RECORDS SHOWN ::
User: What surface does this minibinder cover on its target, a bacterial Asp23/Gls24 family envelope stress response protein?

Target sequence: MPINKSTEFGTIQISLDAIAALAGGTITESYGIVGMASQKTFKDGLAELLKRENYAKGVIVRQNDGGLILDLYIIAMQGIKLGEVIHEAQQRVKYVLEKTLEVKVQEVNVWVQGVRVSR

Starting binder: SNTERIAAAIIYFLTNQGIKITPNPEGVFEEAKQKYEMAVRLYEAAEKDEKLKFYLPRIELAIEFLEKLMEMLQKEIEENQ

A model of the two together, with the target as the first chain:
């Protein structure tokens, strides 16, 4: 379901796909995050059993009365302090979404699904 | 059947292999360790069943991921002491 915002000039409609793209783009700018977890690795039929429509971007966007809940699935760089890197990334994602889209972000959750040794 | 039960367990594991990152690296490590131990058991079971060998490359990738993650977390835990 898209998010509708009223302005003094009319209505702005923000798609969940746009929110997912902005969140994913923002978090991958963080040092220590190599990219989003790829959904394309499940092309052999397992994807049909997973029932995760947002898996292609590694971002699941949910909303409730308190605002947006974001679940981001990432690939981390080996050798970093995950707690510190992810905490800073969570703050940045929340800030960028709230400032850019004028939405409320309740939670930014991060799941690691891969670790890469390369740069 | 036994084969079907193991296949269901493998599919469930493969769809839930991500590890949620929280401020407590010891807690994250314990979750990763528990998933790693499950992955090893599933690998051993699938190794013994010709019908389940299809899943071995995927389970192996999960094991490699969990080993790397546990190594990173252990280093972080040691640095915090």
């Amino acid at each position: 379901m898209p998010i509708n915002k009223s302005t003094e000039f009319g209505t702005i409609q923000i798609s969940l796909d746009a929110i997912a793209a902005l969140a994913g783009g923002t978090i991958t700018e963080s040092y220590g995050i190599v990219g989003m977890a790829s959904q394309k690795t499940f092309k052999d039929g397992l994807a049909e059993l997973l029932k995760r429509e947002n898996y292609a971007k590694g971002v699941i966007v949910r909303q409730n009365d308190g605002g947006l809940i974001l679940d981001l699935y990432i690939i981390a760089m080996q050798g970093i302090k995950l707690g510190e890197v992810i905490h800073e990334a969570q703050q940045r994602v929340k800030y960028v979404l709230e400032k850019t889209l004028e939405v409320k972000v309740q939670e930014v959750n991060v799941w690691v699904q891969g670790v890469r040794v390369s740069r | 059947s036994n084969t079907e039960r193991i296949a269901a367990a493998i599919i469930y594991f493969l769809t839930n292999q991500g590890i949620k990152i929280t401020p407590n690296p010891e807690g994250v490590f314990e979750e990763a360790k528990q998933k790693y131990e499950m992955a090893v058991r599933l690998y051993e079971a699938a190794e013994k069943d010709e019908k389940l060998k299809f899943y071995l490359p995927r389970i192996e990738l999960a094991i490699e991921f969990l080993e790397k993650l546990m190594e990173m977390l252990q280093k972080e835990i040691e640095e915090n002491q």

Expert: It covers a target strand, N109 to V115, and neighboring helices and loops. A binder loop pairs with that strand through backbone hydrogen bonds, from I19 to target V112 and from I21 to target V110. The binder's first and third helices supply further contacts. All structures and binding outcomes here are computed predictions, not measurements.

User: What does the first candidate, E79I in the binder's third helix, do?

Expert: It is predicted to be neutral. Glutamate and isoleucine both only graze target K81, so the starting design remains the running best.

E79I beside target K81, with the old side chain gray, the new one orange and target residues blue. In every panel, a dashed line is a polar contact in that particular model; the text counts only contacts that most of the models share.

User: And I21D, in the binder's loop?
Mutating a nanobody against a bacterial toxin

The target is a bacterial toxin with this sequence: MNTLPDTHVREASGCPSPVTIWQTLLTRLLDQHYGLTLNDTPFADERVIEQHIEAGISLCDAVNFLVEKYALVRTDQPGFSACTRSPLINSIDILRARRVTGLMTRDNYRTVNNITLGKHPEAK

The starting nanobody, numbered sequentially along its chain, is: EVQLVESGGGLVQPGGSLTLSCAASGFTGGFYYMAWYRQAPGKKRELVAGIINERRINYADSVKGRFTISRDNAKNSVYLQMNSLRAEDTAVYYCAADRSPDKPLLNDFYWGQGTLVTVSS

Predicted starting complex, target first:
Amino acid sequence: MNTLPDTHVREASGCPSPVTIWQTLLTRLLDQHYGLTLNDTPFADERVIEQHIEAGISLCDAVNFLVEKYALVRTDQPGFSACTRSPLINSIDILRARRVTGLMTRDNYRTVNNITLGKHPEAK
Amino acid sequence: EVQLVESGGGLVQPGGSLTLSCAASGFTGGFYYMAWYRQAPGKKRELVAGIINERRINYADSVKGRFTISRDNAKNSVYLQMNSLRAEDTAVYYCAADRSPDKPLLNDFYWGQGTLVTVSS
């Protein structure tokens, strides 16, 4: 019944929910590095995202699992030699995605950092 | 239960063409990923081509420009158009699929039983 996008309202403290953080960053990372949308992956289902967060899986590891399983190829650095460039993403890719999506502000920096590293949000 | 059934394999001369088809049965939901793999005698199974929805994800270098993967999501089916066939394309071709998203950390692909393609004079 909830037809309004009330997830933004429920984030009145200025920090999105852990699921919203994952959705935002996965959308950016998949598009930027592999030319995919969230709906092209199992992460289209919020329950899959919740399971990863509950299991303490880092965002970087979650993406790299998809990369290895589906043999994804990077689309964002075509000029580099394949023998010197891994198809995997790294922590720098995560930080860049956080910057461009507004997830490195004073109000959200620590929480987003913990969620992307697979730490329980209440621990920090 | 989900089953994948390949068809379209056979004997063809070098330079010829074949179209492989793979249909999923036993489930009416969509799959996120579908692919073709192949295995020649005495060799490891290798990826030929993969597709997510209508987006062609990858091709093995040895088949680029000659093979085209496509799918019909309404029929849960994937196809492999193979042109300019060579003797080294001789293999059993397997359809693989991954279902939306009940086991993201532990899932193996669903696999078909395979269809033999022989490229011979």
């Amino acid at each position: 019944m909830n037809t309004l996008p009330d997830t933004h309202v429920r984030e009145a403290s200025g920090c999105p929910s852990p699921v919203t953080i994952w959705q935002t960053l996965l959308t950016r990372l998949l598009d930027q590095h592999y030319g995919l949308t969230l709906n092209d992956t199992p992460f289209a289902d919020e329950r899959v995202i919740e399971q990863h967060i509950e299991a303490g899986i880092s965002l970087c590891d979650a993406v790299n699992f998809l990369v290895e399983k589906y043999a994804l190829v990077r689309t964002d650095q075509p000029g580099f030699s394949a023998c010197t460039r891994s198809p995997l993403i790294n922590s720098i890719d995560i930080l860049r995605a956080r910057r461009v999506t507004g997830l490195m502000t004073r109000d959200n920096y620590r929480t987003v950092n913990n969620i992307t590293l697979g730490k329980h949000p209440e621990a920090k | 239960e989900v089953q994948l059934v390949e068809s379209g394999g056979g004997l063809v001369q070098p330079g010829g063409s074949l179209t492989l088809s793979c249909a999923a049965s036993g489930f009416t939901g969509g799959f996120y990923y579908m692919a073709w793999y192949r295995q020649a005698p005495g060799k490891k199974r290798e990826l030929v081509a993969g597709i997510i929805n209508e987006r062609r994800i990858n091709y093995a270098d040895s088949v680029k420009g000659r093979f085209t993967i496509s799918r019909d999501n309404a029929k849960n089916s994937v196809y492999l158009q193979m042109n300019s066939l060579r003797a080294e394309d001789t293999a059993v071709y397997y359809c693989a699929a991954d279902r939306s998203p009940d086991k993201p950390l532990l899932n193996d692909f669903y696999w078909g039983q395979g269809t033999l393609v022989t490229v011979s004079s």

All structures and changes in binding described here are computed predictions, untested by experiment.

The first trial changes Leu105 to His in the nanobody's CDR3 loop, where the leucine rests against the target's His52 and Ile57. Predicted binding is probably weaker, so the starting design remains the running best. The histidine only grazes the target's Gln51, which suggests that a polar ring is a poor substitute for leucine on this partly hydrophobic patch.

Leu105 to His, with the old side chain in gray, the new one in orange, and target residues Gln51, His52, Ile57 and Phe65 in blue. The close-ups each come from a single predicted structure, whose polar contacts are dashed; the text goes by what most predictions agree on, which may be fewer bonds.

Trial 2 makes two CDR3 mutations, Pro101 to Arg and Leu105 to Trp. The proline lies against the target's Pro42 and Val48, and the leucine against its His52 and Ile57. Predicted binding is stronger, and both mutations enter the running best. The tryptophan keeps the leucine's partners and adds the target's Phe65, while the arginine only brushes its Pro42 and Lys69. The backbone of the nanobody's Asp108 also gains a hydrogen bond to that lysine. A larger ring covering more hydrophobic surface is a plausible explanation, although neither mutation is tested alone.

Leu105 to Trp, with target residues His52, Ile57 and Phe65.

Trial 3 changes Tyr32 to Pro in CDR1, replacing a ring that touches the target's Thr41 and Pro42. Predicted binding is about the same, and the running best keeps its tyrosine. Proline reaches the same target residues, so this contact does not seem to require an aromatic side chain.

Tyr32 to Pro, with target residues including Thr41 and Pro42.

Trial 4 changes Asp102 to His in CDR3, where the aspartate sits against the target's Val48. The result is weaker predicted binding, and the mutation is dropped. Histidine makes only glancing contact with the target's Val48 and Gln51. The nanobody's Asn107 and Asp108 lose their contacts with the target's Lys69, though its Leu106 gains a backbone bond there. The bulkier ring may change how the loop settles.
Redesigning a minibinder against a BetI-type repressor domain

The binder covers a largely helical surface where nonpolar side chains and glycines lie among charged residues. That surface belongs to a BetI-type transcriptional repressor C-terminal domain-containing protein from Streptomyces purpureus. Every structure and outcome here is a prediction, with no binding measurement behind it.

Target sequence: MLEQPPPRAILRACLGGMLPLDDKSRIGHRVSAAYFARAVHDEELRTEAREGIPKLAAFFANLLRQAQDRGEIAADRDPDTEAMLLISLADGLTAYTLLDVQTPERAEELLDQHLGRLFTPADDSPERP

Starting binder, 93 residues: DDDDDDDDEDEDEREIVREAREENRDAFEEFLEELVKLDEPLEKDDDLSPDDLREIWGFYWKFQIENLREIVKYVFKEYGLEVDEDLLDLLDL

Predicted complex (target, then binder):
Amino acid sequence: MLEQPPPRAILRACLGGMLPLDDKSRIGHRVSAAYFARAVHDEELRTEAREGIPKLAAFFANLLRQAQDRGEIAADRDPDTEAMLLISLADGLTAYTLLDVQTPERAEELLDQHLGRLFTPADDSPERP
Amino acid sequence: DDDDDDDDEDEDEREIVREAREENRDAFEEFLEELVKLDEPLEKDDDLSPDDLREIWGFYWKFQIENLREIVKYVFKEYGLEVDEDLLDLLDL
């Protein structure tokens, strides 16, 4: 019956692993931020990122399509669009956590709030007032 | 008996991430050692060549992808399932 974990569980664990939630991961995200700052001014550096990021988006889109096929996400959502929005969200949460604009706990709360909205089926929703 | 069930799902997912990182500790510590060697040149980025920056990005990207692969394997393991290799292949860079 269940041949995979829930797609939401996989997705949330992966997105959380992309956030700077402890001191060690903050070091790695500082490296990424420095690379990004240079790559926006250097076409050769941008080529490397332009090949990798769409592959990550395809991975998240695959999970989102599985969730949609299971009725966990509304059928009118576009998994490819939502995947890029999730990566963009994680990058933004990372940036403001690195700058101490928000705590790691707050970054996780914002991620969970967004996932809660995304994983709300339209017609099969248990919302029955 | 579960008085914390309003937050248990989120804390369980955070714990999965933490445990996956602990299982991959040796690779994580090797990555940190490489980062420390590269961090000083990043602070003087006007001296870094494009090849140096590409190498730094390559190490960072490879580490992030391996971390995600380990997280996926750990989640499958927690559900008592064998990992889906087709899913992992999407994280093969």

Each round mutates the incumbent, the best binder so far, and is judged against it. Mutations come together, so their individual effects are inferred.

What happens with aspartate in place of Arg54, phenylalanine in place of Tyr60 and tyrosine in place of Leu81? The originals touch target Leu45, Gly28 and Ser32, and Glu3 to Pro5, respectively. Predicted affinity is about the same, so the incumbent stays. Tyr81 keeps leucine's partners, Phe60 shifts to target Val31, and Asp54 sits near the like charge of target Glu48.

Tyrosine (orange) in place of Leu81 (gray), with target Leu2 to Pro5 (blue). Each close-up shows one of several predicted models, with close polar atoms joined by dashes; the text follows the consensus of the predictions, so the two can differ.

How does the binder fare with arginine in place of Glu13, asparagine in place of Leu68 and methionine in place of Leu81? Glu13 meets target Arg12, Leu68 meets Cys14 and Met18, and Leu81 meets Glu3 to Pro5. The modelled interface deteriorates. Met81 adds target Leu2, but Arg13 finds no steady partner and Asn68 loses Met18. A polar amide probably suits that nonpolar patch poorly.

YOUR INSTRUCTIONS :: A single number is the whole answer: how many lines in the entries hold the word "minibinder".

RESPONSE :: 2